## Extracted records
------------------------------------

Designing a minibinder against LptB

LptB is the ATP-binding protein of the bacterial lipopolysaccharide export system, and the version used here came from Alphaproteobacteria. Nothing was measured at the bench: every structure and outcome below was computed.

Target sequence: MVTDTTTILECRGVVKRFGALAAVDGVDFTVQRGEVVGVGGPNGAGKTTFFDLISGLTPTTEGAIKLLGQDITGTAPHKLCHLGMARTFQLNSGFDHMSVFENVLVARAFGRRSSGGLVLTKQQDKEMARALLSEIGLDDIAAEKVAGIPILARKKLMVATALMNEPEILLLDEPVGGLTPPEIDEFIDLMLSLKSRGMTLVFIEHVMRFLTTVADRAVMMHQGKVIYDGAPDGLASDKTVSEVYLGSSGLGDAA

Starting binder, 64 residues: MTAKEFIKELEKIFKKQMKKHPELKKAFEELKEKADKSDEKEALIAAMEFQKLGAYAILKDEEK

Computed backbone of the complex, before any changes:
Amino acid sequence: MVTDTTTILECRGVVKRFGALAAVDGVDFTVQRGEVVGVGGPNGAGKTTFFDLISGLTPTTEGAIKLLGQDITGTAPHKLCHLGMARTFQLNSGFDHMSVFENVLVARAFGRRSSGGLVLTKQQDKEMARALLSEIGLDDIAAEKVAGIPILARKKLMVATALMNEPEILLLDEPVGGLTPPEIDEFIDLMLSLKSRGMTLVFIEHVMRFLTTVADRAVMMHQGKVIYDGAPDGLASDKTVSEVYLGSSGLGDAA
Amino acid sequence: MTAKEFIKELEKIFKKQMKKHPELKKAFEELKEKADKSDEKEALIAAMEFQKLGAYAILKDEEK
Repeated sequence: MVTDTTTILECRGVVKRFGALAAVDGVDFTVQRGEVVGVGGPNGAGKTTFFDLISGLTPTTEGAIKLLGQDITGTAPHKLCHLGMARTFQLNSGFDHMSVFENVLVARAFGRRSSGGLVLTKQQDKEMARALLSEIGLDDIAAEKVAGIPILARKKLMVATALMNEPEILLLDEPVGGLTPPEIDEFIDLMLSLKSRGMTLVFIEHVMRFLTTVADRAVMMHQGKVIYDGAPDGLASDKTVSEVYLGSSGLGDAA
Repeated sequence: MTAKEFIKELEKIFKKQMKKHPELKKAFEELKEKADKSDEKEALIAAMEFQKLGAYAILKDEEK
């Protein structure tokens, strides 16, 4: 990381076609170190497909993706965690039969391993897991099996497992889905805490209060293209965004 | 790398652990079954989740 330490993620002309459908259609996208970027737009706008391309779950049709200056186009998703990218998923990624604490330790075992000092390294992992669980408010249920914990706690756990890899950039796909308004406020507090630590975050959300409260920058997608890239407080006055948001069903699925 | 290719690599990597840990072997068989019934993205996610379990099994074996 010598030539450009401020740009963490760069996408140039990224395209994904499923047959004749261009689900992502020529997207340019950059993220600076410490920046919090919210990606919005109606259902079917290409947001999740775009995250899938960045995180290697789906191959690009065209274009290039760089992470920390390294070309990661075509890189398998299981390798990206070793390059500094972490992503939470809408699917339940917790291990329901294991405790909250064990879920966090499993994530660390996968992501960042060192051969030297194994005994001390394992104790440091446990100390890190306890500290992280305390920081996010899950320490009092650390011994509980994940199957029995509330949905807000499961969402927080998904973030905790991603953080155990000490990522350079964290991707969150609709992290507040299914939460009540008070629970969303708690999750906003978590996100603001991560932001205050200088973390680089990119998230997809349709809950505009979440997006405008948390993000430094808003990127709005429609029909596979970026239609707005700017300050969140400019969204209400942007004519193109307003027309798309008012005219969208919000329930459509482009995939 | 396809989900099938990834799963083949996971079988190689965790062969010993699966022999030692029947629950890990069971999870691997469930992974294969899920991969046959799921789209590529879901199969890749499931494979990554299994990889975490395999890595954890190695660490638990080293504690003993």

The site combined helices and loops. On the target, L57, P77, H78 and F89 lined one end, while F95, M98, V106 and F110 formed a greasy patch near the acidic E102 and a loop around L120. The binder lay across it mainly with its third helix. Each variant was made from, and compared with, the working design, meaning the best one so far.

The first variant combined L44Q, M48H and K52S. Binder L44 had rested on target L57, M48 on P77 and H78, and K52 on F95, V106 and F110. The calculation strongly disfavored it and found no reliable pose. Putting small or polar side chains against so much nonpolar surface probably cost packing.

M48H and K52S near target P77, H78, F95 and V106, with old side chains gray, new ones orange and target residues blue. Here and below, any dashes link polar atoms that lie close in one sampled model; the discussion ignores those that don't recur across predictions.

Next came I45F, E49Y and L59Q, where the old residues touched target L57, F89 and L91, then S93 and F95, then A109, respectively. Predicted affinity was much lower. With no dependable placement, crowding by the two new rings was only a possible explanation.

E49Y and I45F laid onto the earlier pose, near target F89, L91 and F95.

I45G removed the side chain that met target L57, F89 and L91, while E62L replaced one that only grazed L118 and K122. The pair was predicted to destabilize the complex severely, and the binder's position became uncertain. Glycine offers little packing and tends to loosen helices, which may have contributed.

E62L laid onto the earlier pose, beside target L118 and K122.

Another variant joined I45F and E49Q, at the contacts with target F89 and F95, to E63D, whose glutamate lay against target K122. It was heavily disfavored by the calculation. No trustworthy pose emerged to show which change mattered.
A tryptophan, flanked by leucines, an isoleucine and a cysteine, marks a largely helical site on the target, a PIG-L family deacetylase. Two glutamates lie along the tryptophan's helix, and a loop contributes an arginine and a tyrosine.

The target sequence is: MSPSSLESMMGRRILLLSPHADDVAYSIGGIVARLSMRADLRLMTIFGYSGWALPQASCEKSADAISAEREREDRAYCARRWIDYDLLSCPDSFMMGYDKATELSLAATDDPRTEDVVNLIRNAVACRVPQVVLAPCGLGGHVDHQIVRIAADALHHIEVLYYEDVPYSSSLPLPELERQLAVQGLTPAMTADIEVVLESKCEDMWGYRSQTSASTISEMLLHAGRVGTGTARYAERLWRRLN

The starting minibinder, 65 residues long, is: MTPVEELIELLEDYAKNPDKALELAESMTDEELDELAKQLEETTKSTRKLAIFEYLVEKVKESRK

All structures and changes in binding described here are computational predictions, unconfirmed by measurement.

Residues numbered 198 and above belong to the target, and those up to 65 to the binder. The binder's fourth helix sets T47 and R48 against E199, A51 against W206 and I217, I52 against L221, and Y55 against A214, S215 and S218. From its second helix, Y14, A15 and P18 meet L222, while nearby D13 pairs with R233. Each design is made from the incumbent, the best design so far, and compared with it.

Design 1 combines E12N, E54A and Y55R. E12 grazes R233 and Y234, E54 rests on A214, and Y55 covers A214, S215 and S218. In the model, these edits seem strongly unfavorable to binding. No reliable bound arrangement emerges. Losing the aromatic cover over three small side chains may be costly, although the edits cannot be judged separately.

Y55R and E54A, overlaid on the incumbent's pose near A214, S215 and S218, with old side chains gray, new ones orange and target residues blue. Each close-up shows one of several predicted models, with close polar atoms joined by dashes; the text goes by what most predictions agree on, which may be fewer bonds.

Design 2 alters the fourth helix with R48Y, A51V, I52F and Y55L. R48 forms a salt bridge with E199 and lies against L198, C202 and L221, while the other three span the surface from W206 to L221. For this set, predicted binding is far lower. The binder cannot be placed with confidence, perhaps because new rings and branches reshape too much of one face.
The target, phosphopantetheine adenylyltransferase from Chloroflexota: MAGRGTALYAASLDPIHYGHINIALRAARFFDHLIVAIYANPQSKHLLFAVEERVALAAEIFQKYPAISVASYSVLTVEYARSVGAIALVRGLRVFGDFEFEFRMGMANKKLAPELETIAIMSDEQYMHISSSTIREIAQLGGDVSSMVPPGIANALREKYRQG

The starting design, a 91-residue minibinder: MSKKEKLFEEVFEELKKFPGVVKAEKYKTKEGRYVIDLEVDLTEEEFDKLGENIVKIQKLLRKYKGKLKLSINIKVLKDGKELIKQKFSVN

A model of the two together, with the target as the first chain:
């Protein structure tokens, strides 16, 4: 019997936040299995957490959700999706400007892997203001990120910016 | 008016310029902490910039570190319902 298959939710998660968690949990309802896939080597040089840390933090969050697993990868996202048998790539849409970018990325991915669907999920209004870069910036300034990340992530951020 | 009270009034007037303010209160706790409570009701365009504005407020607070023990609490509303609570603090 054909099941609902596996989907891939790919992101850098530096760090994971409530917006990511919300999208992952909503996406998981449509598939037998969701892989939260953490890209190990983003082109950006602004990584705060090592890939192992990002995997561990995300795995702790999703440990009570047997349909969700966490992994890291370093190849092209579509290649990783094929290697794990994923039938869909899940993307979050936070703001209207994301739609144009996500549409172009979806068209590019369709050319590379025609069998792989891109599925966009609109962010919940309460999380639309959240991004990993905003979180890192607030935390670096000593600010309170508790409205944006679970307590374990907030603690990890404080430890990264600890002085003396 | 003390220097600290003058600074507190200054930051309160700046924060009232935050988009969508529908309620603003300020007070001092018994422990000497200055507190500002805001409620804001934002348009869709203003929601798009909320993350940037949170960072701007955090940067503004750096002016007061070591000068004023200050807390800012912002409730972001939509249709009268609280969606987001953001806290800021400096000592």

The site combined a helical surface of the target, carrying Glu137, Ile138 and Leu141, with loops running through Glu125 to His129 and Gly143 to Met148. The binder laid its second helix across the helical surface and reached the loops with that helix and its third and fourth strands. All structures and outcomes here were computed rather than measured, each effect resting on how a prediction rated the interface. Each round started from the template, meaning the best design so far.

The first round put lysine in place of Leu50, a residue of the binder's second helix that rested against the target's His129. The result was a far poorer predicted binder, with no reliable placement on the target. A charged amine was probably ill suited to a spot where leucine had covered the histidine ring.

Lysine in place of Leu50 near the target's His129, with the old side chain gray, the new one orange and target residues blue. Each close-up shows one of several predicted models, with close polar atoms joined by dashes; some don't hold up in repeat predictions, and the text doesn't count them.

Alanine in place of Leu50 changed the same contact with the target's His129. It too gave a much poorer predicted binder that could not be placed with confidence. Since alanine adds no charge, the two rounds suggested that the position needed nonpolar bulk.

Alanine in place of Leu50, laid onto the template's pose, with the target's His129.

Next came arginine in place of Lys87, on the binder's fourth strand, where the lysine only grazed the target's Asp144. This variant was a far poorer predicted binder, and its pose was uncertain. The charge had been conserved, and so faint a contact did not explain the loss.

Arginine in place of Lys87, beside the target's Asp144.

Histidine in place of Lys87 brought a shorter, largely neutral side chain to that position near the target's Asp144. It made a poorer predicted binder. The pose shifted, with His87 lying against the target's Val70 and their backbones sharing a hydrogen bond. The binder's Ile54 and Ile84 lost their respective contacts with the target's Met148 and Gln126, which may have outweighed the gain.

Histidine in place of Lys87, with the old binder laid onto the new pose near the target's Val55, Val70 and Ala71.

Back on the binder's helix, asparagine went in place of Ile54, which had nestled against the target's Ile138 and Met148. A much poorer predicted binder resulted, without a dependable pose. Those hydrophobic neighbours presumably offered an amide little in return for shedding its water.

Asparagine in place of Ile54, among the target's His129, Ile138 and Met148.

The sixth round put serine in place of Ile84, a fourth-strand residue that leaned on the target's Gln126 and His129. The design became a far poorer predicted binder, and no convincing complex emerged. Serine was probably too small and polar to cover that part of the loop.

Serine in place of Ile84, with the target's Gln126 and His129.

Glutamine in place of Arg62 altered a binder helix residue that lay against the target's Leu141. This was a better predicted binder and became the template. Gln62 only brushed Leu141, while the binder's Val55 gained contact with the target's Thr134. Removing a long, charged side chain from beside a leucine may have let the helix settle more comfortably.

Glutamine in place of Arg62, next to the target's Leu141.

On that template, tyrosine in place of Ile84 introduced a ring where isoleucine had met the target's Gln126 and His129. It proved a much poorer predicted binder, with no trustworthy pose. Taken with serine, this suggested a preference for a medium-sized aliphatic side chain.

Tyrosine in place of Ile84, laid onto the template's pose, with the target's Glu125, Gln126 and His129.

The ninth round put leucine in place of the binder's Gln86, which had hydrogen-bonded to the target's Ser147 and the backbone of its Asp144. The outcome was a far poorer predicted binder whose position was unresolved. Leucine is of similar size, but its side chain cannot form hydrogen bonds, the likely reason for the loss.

------------------------------------

## ABOUT THIS TASK
The lines above that include "earlier" should each be listed.

## ANSWER FOR THIS EXERCISE
E49Y and I45F laid onto the earlier pose, near target F89, L91 and F95.
E62L laid onto the earlier pose, beside target L118 and K122.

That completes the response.